**The problem:** Each line of the records that follow must come back exactly, with pictures skipped.

*** The data Section Begins ***

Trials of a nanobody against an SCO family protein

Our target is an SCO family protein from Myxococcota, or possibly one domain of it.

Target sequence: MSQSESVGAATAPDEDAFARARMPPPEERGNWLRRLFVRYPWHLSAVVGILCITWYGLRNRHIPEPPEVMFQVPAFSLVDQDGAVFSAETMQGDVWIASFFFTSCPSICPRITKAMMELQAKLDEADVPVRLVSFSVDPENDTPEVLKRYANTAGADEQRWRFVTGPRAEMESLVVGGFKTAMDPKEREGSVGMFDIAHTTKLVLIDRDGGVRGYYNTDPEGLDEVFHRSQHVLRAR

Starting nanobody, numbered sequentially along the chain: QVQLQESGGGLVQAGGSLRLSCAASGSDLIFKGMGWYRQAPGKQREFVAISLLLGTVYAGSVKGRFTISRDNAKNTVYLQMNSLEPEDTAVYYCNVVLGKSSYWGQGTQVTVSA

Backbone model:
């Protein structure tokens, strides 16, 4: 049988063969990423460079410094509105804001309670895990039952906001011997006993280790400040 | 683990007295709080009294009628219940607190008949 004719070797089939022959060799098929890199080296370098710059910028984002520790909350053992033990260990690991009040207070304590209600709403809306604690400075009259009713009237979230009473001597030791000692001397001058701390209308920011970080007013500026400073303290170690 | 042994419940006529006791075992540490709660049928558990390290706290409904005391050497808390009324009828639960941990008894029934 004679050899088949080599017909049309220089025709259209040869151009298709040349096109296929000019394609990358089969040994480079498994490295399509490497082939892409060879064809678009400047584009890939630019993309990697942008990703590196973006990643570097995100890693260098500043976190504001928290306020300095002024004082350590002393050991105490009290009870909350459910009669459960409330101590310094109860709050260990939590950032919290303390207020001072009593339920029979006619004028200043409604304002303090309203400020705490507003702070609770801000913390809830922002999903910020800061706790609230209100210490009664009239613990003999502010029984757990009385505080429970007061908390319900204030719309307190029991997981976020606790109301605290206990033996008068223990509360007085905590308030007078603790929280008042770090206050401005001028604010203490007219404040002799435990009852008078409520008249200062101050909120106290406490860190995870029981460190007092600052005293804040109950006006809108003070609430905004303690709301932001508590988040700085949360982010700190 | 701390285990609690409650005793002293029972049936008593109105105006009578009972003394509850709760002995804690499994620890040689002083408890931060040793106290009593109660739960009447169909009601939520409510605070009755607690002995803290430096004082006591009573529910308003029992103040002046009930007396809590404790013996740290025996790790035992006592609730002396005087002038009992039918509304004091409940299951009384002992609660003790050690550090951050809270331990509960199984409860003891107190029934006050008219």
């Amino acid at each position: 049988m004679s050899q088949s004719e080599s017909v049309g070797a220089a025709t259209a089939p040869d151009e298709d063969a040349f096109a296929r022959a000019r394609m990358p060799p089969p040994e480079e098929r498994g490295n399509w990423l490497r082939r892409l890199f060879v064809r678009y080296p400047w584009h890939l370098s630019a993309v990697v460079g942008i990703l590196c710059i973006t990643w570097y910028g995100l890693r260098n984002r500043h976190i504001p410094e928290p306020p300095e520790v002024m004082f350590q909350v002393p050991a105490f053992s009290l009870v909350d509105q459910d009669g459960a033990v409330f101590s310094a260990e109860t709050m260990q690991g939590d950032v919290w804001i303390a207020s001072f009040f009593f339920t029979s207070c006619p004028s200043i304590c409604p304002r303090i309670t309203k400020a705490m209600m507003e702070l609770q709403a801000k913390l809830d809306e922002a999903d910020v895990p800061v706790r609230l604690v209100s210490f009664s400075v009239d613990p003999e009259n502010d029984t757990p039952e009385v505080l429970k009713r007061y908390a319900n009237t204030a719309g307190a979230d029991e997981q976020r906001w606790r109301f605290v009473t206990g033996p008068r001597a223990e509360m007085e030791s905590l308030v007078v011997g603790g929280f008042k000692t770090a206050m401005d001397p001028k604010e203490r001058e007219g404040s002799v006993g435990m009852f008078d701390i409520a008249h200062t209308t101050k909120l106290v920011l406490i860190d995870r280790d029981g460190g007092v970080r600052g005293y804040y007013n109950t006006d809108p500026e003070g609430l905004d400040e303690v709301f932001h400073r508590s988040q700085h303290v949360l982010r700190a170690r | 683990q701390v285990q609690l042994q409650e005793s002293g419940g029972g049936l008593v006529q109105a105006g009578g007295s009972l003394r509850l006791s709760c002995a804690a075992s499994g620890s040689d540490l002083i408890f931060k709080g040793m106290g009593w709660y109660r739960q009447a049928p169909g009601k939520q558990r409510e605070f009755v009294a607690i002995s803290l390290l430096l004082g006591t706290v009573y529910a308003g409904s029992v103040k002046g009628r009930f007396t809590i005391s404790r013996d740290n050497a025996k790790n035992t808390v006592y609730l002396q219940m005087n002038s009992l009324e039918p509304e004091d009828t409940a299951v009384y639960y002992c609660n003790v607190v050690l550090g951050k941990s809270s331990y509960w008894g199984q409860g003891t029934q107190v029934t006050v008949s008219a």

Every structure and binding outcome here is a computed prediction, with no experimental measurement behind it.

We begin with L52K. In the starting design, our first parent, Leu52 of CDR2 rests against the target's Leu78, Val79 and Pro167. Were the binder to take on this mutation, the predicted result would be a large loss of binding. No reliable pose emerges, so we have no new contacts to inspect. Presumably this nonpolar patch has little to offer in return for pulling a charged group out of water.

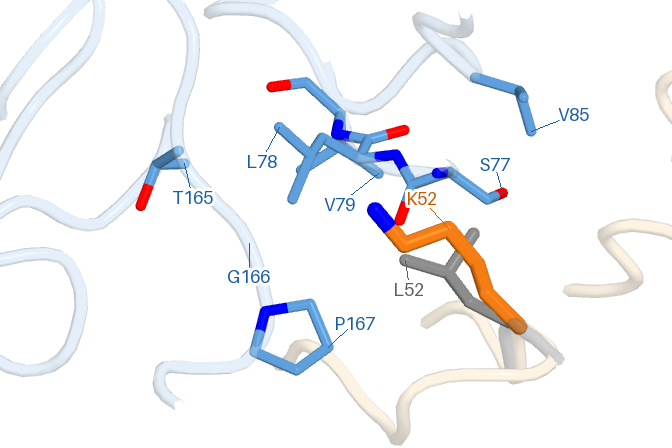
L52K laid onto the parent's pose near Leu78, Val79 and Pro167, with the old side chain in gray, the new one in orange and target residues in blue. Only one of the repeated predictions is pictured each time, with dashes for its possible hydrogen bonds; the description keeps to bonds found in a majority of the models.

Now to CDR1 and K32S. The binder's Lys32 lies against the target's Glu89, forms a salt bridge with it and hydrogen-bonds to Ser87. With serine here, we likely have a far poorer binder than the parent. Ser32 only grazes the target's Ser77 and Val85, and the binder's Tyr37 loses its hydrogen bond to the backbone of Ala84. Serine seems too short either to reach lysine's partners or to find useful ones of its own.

*** The data Section Ends ***

**Solved problem:**
Trials of a nanobody against an SCO family protein

Our target is an SCO family protein from Myxococcota, or possibly one domain of it.

Target sequence: MSQSESVGAATAPDEDAFARARMPPPEERGNWLRRLFVRYPWHLSAVVGILCITWYGLRNRHIPEPPEVMFQVPAFSLVDQDGAVFSAETMQGDVWIASFFFTSCPSICPRITKAMMELQAKLDEADVPVRLVSFSVDPENDTPEVLKRYANTAGADEQRWRFVTGPRAEMESLVVGGFKTAMDPKEREGSVGMFDIAHTTKLVLIDRDGGVRGYYNTDPEGLDEVFHRSQHVLRAR

Starting nanobody, numbered sequentially along the chain: QVQLQESGGGLVQAGGSLRLSCAASGSDLIFKGMGWYRQAPGKQREFVAISLLLGTVYAGSVKGRFTISRDNAKNTVYLQMNSLEPEDTAVYYCNVVLGKSSYWGQGTQVTVSA

Backbone model:
């Protein structure tokens, strides 16, 4: 049988063969990423460079410094509105804001309670895990039952906001011997006993280790400040 | 683990007295709080009294009628219940607190008949 004719070797089939022959060799098929890199080296370098710059910028984002520790909350053992033990260990690991009040207070304590209600709403809306604690400075009259009713009237979230009473001597030791000692001397001058701390209308920011970080007013500026400073303290170690 | 042994419940006529006791075992540490709660049928558990390290706290409904005391050497808390009324009828639960941990008894029934 004679050899088949080599017909049309220089025709259209040869151009298709040349096109296929000019394609990358089969040994480079498994490295399509490497082939892409060879064809678009400047584009890939630019993309990697942008990703590196973006990643570097995100890693260098500043976190504001928290306020300095002024004082350590002393050991105490009290009870909350459910009669459960409330101590310094109860709050260990939590950032919290303390207020001072009593339920029979006619004028200043409604304002303090309203400020705490507003702070609770801000913390809830922002999903910020800061706790609230209100210490009664009239613990003999502010029984757990009385505080429970007061908390319900204030719309307190029991997981976020606790109301605290206990033996008068223990509360007085905590308030007078603790929280008042770090206050401005001028604010203490007219404040002799435990009852008078409520008249200062101050909120106290406490860190995870029981460190007092600052005293804040109950006006809108003070609430905004303690709301932001508590988040700085949360982010700190 | 701390285990609690409650005793002293029972049936008593109105105006009578009972003394509850709760002995804690499994620890040689002083408890931060040793106290009593109660739960009447169909009601939520409510605070009755607690002995803290430096004082006591009573529910308003029992103040002046009930007396809590404790013996740290025996790790035992006592609730002396005087002038009992039918509304004091409940299951009384002992609660003790050690550090951050809270331990509960199984409860003891107190029934006050008219």
């Amino acid at each position: 049988m004679s050899q088949s004719e080599s017909v049309g070797a220089a025709t259209a089939p040869d151009e298709d063969a040349f096109a296929r022959a000019r394609m990358p060799p089969p040994e480079e098929r498994g490295n399509w990423l490497r082939r892409l890199f060879v064809r678009y080296p400047w584009h890939l370098s630019a993309v990697v460079g942008i990703l590196c710059i973006t990643w570097y910028g995100l890693r260098n984002r500043h976190i504001p410094e928290p306020p300095e520790v002024m004082f350590q909350v002393p050991a105490f053992s009290l009870v909350d509105q459910d009669g459960a033990v409330f101590s310094a260990e109860t709050m260990q690991g939590d950032v919290w804001i303390a207020s001072f009040f009593f339920t029979s207070c006619p004028s200043i304590c409604p304002r303090i309670t309203k400020a705490m209600m507003e702070l609770q709403a801000k913390l809830d809306e922002a999903d910020v895990p800061v706790r609230l604690v209100s210490f009664s400075v009239d613990p003999e009259n502010d029984t757990p039952e009385v505080l429970k009713r007061y908390a319900n009237t204030a719309g307190a979230d029991e997981q976020r906001w606790r109301f605290v009473t206990g033996p008068r001597a223990e509360m007085e030791s905590l308030v007078v011997g603790g929280f008042k000692t770090a206050m401005d001397p001028k604010e203490r001058e007219g404040s002799v006993g435990m009852f008078d701390i409520a008249h200062t209308t101050k909120l106290v920011l406490i860190d995870r280790d029981g460190g007092v970080r600052g005293y804040y007013n109950t006006d809108p500026e003070g609430l905004d400040e303690v709301f932001h400073r508590s988040q700085h303290v949360l982010r700190a170690r | 683990q701390v285990q609690l042994q409650e005793s002293g419940g029972g049936l008593v006529q109105a105006g009578g007295s009972l003394r509850l006791s709760c002995a804690a075992s499994g620890s040689d540490l002083i408890f931060k709080g040793m106290g009593w709660y109660r739960q009447a049928p169909g009601k939520q558990r409510e605070f009755v009294a607690i002995s803290l390290l430096l004082g006591t706290v009573y529910a308003g409904s029992v103040k002046g009628r009930f007396t809590i005391s404790r013996d740290n050497a025996k790790n035992t808390v006592y609730l002396q219940m005087n002038s009992l009324e039918p509304e004091d009828t409940a299951v009384y639960y002992c609660n003790v607190v050690l550090g951050k941990s809270s331990y509960w008894g199984q409860g003891t029934q107190v029934t006050v008949s008219a």

Every structure and binding outcome here is a computed prediction, with no experimental measurement behind it.

We begin with L52K. In the starting design, our first parent, Leu52 of CDR2 rests against the target's Leu78, Val79 and Pro167. Were the binder to take on this mutation, the predicted result would be a large loss of binding. No reliable pose emerges, so we have no new contacts to inspect. Presumably this nonpolar patch has little to offer in return for pulling a charged group out of water.

L52K laid onto the parent's pose near Leu78, Val79 and Pro167, with the old side chain in gray, the new one in orange and target residues in blue. Only one of the repeated predictions is pictured each time, with dashes for its possible hydrogen bonds; the description keeps to bonds found in a majority of the models.

Now to CDR1 and K32S. The binder's Lys32 lies against the target's Glu89, forms a salt bridge with it and hydrogen-bonds to Ser87. With serine here, we likely have a far poorer binder than the parent. Ser32 only grazes the target's Ser77 and Val85, and the binder's Tyr37 loses its hydrogen bond to the backbone of Ala84. Serine seems too short either to reach lysine's partners or to find useful ones of its own.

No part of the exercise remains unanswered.